Be sure to also read Bob’s posts Shifting Paradigms and Shifting Paradigms in Synagogues.





Excellent! One of the best commentaries on the issues facing federations that I have read.
The Federation system as we knew it is no longer viable. I’ve been writing about htis for a few years. please read my vision for the NEW Federation:
http://ujtheeandme.blogspot.com/2010/07/federations-are-deadthe-jeser-approach.html
I was impressed by Bob Goldfarb’s astute analysis of the declining role of the Jewish Federations in the U.S. There is one factor he somehow failed to mention, and that is Israel. The 1967 war and its aftermath brought an exponential growth to the federation campaigns, centered as they were on the UJA and its components.
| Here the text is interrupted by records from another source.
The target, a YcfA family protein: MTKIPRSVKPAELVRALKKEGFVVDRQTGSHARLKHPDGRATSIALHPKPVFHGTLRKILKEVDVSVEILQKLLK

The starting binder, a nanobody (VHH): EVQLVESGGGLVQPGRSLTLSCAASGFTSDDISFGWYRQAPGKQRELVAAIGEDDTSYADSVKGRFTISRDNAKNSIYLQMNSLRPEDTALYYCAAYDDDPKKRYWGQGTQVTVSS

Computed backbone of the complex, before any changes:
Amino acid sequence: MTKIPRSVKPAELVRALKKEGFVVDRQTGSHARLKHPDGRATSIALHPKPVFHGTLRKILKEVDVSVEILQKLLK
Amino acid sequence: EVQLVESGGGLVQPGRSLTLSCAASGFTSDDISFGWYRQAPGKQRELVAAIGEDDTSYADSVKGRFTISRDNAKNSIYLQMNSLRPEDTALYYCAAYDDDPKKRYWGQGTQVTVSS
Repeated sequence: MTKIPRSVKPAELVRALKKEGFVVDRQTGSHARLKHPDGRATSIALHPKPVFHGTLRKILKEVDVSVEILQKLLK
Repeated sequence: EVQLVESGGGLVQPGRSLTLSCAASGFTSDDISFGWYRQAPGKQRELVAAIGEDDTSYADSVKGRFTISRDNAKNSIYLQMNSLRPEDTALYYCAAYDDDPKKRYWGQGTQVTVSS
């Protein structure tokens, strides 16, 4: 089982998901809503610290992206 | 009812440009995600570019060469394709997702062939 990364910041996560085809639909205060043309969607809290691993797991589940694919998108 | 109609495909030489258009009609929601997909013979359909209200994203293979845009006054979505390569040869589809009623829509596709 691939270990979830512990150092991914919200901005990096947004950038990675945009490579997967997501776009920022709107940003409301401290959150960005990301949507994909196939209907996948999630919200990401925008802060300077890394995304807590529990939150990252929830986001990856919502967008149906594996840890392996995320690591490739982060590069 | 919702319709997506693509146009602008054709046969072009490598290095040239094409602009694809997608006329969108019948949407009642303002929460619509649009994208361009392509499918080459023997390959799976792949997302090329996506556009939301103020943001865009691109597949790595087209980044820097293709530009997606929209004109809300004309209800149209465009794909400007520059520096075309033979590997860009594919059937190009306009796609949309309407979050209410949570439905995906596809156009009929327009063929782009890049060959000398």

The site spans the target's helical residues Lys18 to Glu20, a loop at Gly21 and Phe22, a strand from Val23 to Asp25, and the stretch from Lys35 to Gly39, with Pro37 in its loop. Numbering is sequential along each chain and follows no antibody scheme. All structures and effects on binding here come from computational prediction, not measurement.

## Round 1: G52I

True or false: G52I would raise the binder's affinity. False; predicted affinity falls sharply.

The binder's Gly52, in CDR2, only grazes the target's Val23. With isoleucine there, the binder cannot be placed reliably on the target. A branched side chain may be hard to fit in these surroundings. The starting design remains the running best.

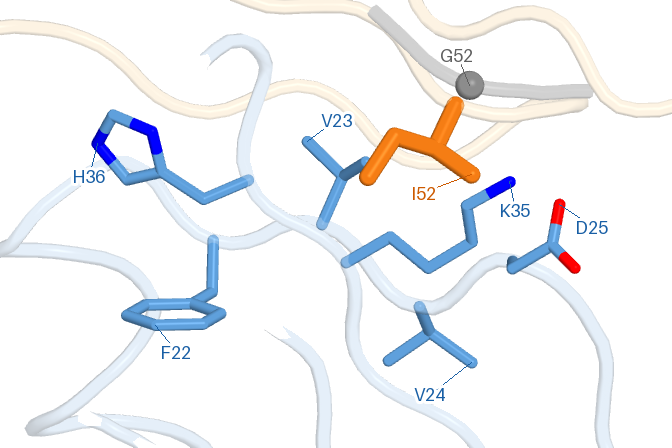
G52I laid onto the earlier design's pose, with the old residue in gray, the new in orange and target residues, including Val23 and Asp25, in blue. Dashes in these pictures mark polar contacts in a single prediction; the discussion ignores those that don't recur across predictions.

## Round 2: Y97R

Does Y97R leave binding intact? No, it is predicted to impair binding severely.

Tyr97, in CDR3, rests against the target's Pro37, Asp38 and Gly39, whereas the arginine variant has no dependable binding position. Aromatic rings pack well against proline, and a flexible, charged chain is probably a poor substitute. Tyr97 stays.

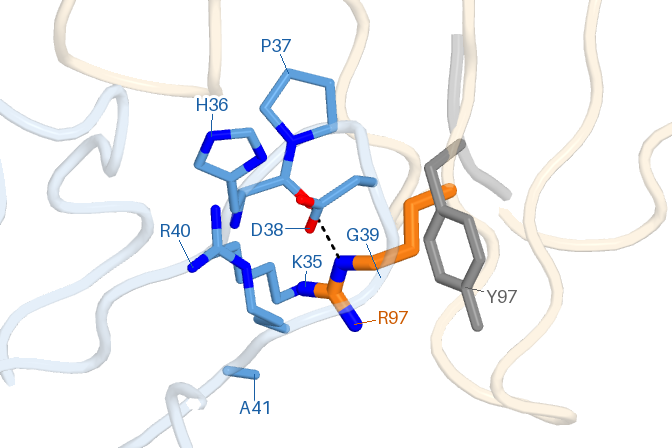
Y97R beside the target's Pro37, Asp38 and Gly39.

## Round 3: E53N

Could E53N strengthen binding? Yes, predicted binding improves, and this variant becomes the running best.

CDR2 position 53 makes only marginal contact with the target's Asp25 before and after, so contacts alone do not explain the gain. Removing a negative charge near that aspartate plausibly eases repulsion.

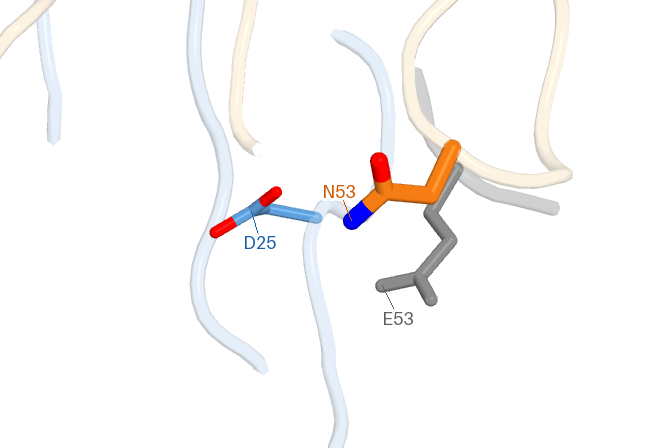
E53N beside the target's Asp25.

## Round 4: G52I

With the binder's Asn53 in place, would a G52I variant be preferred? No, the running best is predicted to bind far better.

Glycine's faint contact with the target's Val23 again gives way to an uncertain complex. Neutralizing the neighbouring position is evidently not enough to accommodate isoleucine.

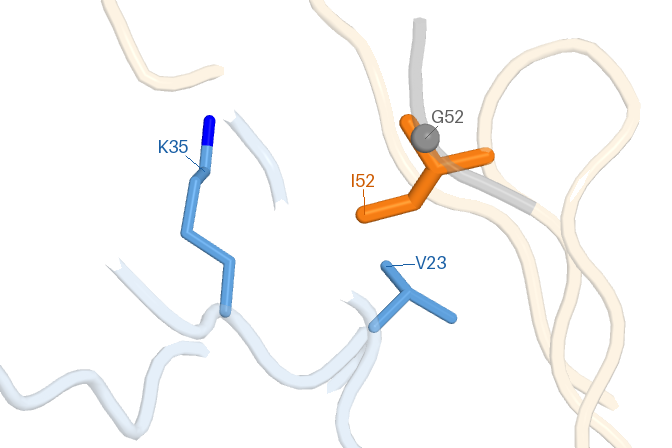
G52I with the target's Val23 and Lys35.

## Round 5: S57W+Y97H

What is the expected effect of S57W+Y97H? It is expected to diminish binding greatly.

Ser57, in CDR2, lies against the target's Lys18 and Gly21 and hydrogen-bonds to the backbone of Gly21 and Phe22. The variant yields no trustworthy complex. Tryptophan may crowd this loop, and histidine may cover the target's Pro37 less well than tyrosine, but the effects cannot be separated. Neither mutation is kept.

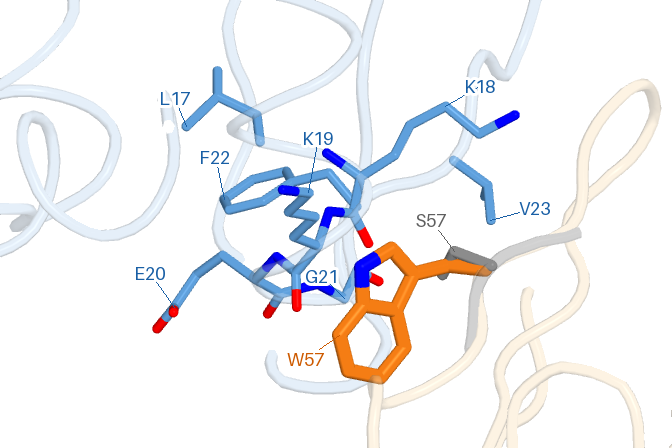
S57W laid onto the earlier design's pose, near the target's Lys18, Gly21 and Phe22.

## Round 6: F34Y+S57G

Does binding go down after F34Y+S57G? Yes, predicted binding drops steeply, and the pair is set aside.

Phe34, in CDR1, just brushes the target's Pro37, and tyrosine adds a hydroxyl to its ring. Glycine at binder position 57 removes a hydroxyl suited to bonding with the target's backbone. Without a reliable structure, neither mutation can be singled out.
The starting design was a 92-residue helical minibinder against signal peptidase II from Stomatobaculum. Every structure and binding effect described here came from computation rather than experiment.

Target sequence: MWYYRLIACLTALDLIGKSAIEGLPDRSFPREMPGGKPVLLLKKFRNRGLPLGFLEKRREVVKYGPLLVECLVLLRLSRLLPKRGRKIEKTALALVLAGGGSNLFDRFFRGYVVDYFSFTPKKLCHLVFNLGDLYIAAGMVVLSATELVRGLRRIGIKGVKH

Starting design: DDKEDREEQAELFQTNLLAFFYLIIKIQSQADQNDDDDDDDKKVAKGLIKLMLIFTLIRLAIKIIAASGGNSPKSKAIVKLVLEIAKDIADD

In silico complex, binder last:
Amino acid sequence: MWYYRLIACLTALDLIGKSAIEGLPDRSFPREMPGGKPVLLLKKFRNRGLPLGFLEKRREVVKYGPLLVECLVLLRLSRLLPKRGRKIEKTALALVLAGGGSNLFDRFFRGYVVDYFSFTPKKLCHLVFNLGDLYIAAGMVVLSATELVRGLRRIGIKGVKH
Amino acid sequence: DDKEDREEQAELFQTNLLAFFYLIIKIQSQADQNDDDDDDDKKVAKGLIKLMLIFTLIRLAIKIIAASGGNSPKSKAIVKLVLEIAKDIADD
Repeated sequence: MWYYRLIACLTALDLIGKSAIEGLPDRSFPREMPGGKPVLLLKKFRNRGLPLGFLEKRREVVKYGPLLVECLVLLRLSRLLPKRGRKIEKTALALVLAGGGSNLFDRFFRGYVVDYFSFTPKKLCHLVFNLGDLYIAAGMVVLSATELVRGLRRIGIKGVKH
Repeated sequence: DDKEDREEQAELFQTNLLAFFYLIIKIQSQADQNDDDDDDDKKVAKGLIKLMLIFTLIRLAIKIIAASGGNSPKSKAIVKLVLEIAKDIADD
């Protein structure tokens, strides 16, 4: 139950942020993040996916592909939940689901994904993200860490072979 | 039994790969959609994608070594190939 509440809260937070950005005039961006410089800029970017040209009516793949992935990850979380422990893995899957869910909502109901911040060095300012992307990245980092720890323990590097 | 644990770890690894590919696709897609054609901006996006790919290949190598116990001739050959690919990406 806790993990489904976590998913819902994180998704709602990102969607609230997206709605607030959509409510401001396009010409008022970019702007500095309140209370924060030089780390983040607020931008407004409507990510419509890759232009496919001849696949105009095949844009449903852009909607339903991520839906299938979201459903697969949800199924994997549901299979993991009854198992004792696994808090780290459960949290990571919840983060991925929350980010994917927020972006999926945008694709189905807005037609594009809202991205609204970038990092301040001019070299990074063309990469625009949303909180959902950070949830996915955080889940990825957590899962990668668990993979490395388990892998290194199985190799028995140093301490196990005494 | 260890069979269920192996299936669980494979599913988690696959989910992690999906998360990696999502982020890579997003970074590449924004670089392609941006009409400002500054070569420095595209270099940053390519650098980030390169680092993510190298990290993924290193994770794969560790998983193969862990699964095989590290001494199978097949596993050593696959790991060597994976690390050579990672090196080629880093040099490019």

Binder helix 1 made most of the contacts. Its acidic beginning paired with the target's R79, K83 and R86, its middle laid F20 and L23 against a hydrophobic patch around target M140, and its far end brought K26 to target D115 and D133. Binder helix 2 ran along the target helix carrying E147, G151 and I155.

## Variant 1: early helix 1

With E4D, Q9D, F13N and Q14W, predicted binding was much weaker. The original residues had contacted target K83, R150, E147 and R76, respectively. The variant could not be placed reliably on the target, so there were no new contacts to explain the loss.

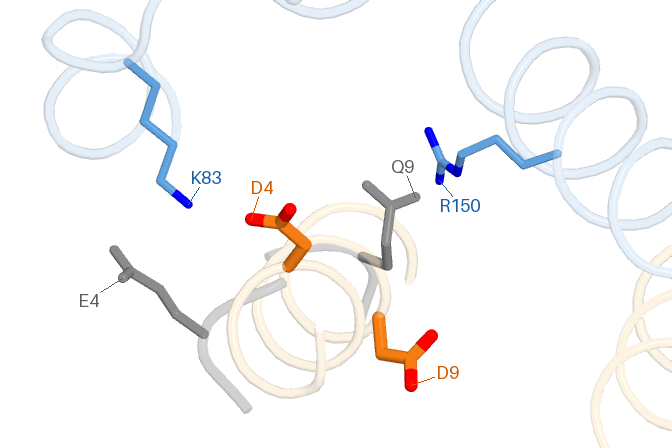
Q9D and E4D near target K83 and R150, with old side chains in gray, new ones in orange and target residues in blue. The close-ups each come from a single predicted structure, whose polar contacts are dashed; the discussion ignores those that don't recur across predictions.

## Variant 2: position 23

It turned out tht the Jewish Agency structure was not prepared to absorb the sudden surge in available income; it had to be adapted by nominally shifting new areas of responsibility, such as higher education, to its budget. The criterion was eligibility under the American income tax laws; activities in the newly occupied territories were excluded.
The local federation structures also expanded, as did the involvement of their leadership in the Agency’s governance. But then the dramatic progress of Israel’s economy brought about a reversal of this process. Not only is there no longer any sense of dependency on the Diaspora; what we see developing instead is an inverse ratio between Israel’s prosperity and the status of the federations and their fundraising.
The economic crisis has awakened many federations, including the one where I work, to the need to re-examine their roles and the way they “do business”. However, as Bob Goldfarb indicates, the forces that are challenging the very essence of federations have been at work for many years. We now feel that we have no choice but to make fundamental changes that respond to these forces and position our federation for a more successful future.
My federation has embarked, through a strategic planning process, on new directions that will place it in more of a leadership position in our Jewish community, underscore the added value it brings to the Jewish community and its institutions, foster a climate of collaboration and innovation, focus resources on the community’s priorities and insure that those resources are used effectively, attract and engage more people in Jewish life, and strengthen our Jewish institutions.
Ours is but one of many federations that are moving, or have already moved, in new directions like these. Time will tell whether these changes will, in fact, make federations more relevant, valued and successful. I’m going to do whatever I can to make it happen.